In June of 2017, Milonakis met up with streamer EXBC in South Korea and fell in love with the idea of IRL streaming while traveling, which led him to Japan and Greece. Until the pandemic hit in 2020, Milonakis was traveling as much as he could, streaming to thousands in the process.
"I really do love the ability to be my own boss and fly all over the world and stream it live," Milonakis said.
Milonakis says he regrets a lot
Milonakis has been making videos online for 20 years and regrets a large amount of time where he said he worked at "10% capacity," he said.
"I don't want to live my life where I just constantly am a workaholic and I don't enjoy life, but I feel like I could've given it a lot more," Milonakis said. "I'm not beating myself up over it, but it could have been pretty dope to work harder during those years."
Milonakis has no plans of slowing down. His idol is Anthony Bourdain and hopes to one day create a show with his unique brand of humor, spitballing the idea of going to the best "sushi place in Japan and taking the food very seriously" but then dress up "as a ball of rice doing a rap video."

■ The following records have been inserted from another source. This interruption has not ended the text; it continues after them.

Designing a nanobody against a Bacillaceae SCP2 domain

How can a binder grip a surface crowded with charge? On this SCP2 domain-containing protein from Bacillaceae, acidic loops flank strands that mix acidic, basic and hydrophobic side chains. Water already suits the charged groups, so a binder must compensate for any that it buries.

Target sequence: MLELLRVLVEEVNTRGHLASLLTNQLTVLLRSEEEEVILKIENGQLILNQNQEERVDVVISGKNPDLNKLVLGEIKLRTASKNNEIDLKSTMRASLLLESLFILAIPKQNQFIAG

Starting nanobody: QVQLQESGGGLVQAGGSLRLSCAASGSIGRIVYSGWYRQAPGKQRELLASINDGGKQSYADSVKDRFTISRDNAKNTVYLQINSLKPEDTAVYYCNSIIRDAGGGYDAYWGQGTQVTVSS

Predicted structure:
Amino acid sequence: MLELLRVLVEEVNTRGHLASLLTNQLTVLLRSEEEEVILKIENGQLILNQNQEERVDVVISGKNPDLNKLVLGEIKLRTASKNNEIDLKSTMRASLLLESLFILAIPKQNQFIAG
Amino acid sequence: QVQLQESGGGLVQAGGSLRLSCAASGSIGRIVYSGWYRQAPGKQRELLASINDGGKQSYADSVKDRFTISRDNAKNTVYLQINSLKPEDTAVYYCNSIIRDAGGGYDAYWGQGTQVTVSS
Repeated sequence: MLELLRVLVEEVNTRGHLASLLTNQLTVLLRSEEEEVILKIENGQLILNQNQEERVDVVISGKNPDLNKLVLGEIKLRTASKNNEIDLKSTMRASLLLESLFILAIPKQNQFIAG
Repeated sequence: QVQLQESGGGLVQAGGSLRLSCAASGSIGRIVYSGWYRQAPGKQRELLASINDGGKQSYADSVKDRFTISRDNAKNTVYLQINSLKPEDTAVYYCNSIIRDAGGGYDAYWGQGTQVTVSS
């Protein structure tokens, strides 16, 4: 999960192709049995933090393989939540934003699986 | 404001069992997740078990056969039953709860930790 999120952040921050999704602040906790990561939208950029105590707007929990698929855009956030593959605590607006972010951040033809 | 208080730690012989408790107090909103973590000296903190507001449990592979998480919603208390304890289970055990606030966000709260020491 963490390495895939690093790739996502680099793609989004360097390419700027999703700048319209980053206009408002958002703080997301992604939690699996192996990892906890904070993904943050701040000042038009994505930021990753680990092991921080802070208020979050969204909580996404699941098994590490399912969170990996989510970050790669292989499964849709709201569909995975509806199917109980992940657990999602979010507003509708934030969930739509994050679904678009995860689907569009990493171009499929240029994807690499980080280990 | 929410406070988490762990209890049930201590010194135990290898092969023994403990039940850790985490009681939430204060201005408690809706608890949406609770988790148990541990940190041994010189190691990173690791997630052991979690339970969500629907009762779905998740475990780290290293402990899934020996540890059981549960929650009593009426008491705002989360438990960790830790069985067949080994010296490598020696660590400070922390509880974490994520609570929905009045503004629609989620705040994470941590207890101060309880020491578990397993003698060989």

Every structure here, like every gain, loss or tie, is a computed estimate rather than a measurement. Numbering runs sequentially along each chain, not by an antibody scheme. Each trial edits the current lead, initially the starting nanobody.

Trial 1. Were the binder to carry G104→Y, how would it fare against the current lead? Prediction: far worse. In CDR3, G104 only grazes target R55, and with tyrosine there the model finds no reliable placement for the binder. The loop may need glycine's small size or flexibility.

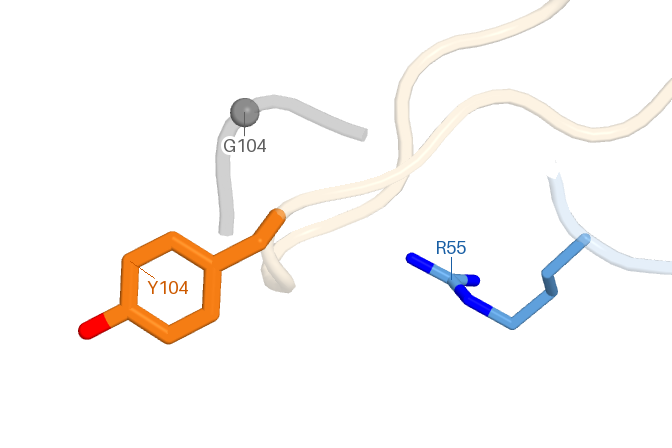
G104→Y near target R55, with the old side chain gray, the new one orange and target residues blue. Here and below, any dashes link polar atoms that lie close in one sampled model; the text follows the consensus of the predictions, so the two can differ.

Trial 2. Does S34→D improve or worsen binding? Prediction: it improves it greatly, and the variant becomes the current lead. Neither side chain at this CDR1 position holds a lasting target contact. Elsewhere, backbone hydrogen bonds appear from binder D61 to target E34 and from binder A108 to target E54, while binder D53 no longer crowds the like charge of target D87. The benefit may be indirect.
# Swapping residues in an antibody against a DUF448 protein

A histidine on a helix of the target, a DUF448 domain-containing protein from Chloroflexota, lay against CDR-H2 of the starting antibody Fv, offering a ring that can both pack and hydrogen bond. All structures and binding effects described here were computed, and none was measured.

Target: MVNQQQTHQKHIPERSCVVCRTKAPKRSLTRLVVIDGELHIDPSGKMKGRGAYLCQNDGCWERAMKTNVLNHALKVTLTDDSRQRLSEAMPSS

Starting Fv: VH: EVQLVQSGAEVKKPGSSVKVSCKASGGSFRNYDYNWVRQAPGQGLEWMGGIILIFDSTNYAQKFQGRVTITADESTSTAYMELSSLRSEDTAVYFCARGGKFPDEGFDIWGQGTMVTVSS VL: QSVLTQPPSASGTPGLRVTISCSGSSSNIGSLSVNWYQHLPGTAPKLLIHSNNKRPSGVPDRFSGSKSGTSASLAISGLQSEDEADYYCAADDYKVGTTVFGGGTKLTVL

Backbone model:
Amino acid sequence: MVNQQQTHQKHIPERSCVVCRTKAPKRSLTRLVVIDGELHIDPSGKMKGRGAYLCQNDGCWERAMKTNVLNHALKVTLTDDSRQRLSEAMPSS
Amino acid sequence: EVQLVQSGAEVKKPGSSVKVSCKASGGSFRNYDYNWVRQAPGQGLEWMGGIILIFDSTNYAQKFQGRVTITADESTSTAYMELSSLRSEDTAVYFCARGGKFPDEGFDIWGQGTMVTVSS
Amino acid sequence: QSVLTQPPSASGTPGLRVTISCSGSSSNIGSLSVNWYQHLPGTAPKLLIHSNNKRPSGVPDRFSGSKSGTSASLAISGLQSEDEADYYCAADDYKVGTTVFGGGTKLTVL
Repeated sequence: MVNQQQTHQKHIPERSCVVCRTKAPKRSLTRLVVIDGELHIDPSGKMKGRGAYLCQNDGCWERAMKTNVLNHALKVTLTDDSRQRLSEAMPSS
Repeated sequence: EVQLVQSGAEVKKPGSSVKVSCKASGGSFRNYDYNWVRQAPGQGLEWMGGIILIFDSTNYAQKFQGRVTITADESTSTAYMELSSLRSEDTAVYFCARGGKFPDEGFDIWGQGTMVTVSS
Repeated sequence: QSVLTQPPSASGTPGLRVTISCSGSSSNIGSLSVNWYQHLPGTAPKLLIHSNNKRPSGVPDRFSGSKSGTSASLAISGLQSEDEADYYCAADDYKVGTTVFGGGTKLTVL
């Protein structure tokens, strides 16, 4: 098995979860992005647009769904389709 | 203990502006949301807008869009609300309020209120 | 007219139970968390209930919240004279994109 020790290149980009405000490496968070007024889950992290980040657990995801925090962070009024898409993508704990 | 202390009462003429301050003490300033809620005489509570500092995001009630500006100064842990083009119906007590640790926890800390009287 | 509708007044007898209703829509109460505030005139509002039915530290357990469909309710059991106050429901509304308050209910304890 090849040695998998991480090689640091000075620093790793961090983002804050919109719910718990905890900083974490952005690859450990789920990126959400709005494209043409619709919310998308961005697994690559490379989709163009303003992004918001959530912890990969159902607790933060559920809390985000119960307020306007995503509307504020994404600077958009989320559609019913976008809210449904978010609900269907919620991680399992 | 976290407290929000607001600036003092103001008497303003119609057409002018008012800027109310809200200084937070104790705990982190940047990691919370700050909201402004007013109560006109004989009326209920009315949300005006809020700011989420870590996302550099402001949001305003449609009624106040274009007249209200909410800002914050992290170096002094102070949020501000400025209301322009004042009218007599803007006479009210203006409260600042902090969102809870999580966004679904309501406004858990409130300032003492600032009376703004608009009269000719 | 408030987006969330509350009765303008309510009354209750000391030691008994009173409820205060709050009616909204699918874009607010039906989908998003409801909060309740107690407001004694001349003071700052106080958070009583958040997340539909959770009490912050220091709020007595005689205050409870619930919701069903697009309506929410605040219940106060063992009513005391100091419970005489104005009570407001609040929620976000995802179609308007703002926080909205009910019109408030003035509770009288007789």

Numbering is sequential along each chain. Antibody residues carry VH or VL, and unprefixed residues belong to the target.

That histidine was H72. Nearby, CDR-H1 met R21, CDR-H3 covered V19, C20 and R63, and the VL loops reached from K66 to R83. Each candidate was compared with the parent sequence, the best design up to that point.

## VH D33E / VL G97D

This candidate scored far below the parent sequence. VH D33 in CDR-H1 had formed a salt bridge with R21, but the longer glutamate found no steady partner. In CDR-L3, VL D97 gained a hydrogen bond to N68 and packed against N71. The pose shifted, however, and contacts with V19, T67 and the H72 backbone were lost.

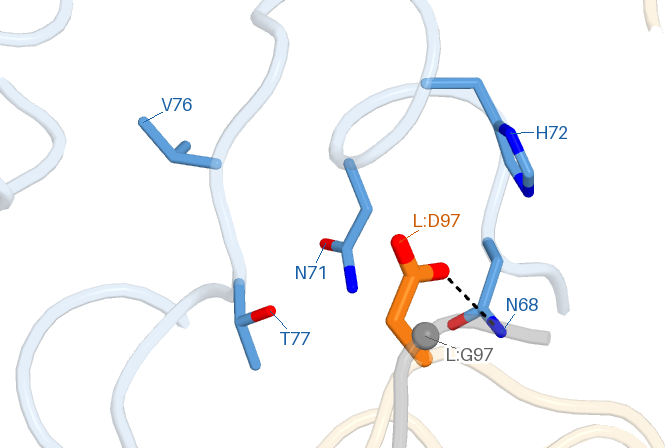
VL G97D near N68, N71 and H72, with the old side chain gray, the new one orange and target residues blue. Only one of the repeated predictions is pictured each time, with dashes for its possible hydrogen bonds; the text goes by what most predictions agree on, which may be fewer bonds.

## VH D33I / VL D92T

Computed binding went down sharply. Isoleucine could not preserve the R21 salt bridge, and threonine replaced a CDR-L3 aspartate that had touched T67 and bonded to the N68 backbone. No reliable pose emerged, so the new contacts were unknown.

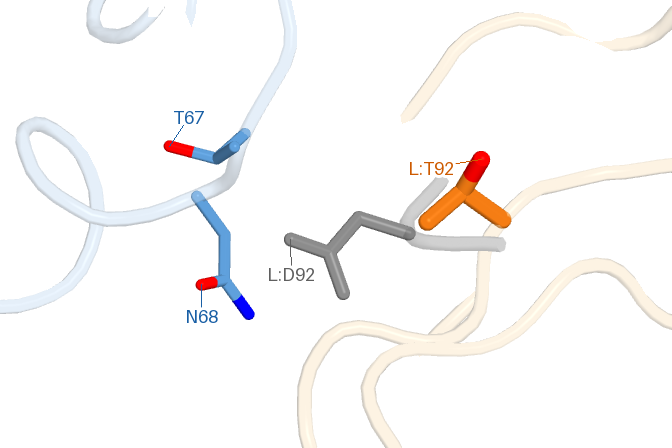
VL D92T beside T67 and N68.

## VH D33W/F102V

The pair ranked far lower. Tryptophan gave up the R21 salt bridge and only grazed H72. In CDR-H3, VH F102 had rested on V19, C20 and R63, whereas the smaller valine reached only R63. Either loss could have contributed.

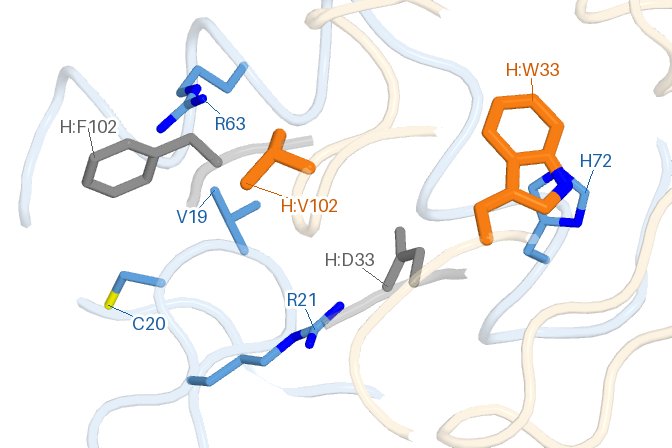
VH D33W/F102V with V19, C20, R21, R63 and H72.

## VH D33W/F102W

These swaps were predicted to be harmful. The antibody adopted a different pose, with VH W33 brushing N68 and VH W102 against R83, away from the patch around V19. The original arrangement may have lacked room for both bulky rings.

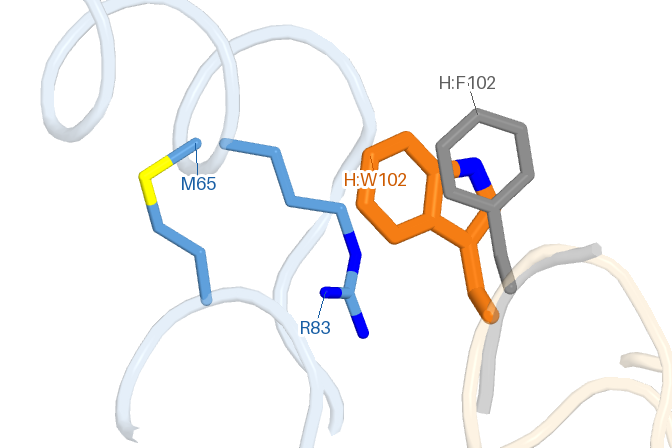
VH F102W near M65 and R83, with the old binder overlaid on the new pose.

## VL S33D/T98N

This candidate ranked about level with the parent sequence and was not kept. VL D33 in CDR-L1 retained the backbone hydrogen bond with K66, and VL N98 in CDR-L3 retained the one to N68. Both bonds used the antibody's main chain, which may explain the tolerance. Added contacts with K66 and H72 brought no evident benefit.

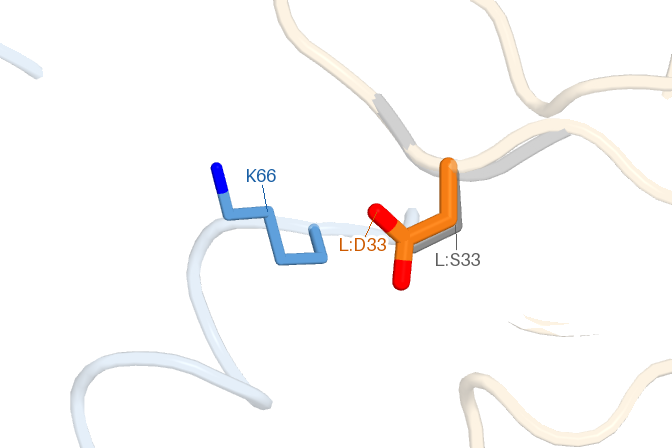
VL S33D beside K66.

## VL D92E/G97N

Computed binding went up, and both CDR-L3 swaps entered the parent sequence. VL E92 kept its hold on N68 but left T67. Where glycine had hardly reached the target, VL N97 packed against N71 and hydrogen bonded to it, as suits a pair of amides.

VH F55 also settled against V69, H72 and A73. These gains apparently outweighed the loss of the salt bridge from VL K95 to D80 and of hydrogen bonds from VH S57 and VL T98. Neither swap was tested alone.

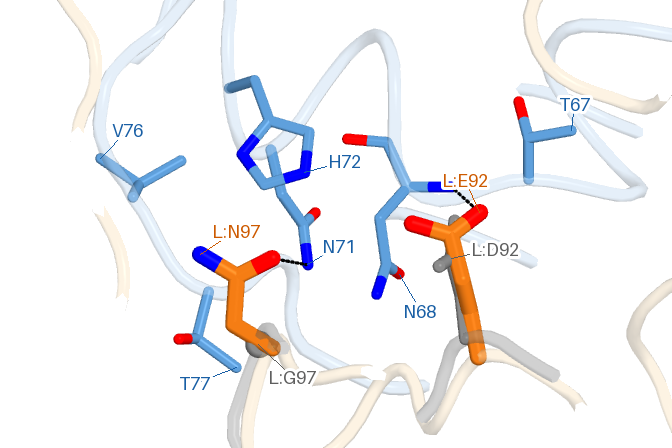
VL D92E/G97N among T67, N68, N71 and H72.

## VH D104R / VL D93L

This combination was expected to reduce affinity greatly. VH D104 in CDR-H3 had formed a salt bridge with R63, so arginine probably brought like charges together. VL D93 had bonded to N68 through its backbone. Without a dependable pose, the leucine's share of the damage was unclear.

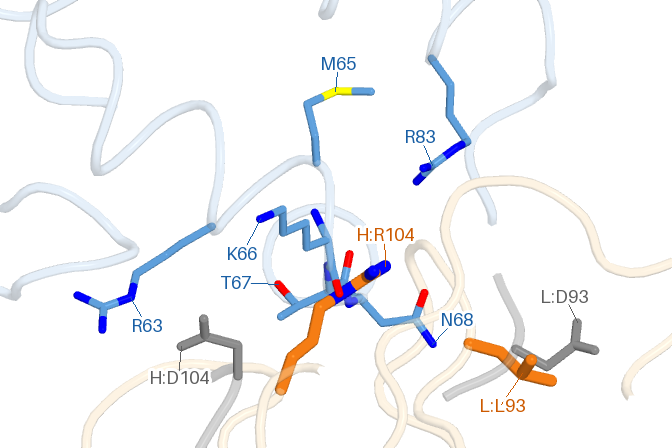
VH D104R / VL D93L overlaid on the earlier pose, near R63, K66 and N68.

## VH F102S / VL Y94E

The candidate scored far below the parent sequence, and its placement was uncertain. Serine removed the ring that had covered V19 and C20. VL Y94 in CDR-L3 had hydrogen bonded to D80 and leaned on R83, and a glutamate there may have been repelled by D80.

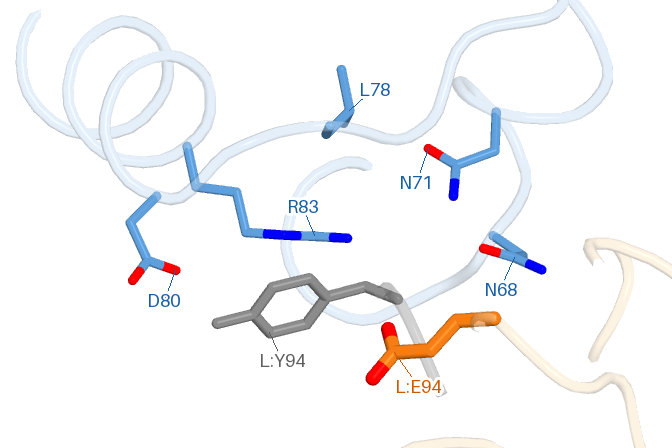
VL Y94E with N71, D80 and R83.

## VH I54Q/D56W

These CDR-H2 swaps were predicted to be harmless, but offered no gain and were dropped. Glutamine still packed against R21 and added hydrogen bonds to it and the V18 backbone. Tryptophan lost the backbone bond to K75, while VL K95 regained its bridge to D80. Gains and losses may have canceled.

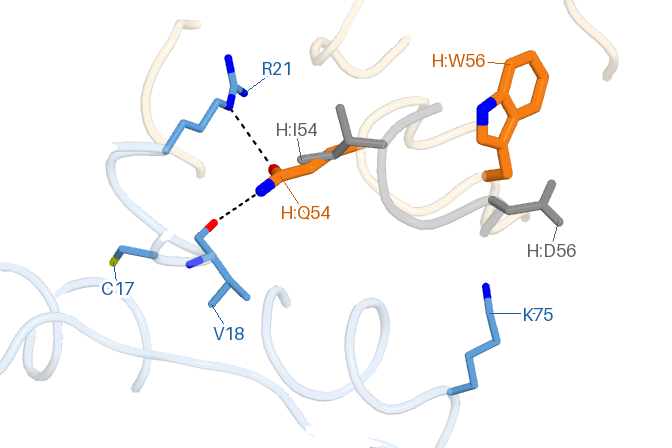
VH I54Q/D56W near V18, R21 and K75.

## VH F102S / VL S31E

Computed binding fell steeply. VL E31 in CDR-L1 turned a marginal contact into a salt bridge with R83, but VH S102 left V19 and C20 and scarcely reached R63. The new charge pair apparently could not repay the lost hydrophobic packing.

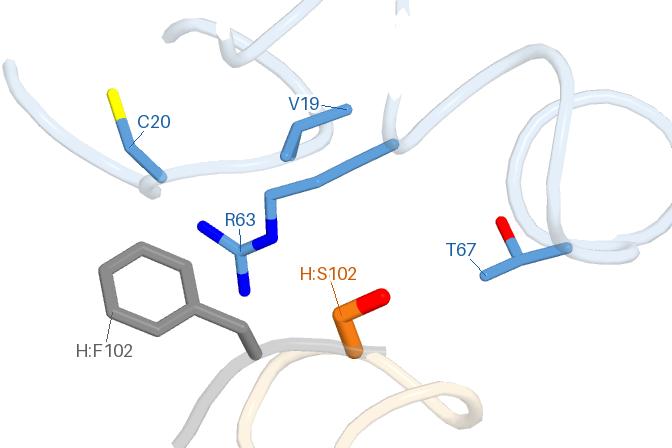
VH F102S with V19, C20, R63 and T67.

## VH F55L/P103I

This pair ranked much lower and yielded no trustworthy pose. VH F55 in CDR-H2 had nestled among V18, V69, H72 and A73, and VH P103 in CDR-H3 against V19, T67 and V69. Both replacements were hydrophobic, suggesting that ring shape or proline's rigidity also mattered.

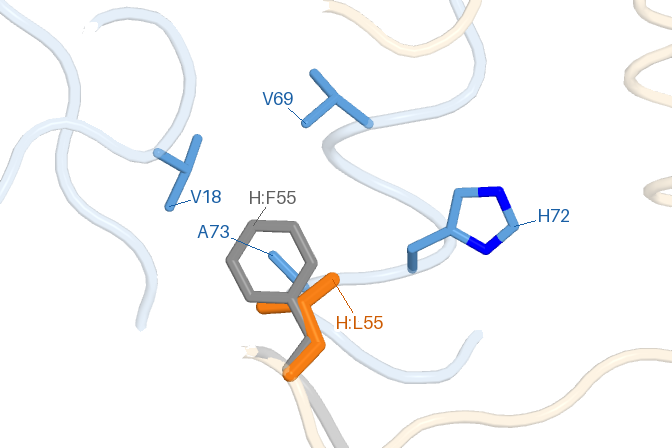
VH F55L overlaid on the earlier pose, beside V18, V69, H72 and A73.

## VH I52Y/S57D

"I think a lot of people write me off as that stupid, weird kid, which I am in a lot of ways, but I feel like I have more to offer," Milonakis said. "I feel like when people kind of judge me and look at me in a weird way, I feel like I have my head on my shoulders and I feel like I'm very socially aware. I know how to talk to people and know how to treat people. And when I do really weird, crazy shit, I feel like people don't expect that of me."